兩人停下。三息之後,那道影子沒有動。
燈籠晃回原位,光暈收了回去,牆角的陰影重新合攏。
翻過柴房後牆那三塊鬆動的磚時,紫鳶的腳踩到一塊碎石,碎石順著坡度滾下去,磕在牆根的石板上,發出一聲清脆的聲響,在寂靜的夜中格外清晰。
兩人同時停下。廊下的腳步聲停了。
腳步聲繼續往前走了,沒有轉向他們所在的圍牆。
他們穿過竹林時,腳底的竹葉在快速移動中發出連綿不斷的細碎聲響。
穿過竹林的盡頭,最後那道宮牆前的空地被月光照得通亮,沒有遮蔽。
紫鳶沒有停頓,藉著外骨骼的助力幾步便翻上了牆頭,蹲身往下一看,城牆外的陰影已經探到牆根。
陳九斤跟在她身後,外骨骼的關節發出輕微的響動。
就在他踏上牆頭的那一刻,東宮方向傳來一聲喊——有刺客!
那喊聲從廊下炸開,緊接著是第二聲、第三聲、第四聲——像一顆石子投入靜水後不斷擴大的同心圓,每一道波紋都在喊:
有人!快追!
火把從東宮院內亮起,一叢接一叢,像一條正在甦醒的火蛇。
紫鳶沒有回頭,陳九斤也沒有,兩人從牆頭翻落,落在牆外的乾溝裡,落地時膝蓋微曲緩衝,沒有發出太大的聲響。

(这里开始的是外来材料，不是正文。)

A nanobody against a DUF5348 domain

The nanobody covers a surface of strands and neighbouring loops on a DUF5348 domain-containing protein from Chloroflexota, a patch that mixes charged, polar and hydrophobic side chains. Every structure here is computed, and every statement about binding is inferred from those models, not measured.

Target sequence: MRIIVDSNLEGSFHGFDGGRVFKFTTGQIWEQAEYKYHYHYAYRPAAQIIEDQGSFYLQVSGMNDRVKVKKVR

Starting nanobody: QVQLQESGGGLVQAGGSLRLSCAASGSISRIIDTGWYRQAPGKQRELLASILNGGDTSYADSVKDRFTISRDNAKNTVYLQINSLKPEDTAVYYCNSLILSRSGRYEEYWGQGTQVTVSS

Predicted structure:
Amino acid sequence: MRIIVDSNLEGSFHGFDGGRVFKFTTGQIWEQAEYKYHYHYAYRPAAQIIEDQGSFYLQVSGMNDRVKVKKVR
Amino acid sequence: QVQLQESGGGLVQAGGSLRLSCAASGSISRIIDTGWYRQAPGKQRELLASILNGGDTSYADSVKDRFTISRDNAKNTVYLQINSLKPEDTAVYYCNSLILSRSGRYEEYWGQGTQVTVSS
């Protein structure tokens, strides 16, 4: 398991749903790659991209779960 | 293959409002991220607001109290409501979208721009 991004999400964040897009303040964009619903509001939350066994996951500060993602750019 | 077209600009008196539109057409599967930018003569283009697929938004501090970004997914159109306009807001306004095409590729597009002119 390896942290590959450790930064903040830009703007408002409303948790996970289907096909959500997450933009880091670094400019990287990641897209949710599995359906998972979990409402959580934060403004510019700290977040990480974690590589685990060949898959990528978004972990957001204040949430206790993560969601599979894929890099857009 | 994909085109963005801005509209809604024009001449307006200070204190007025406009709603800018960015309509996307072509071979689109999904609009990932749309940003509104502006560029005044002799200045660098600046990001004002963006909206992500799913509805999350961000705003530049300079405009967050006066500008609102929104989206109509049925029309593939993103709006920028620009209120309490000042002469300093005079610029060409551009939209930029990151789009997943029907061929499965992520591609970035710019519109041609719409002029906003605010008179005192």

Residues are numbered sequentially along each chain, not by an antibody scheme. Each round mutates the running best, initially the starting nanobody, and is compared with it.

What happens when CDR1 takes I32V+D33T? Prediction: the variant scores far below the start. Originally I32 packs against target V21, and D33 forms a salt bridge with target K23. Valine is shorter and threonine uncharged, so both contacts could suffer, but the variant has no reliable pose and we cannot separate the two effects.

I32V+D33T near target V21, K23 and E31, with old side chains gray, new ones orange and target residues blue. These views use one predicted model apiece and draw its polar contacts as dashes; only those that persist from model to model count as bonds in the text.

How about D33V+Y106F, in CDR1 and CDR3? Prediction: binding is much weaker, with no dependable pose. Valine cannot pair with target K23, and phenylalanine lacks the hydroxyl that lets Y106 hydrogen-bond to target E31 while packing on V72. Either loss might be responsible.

身後的喊聲越來越近,火把的光已經漫過了牆頭,照亮了牆外那片竹林的邊緣——恰好照亮他們剛才站過的位置。
沿著水渠一路狂奔。水渠的坡度比來時更陡,腳下的碎石在快速奔跑中不斷滑動,每一腳踩下去都像踩在一層不完整的冰面上。
紫鳶在前,陳九斤抱著孩子跟在後面,兩人之間始終隔著能聽見彼此呼吸的距離。
城牆那道排水口的鐵柵欄已經被紫鳶掰斷了——兩根鐵條歪向兩側,形成一個剛好夠一人透過的缺口。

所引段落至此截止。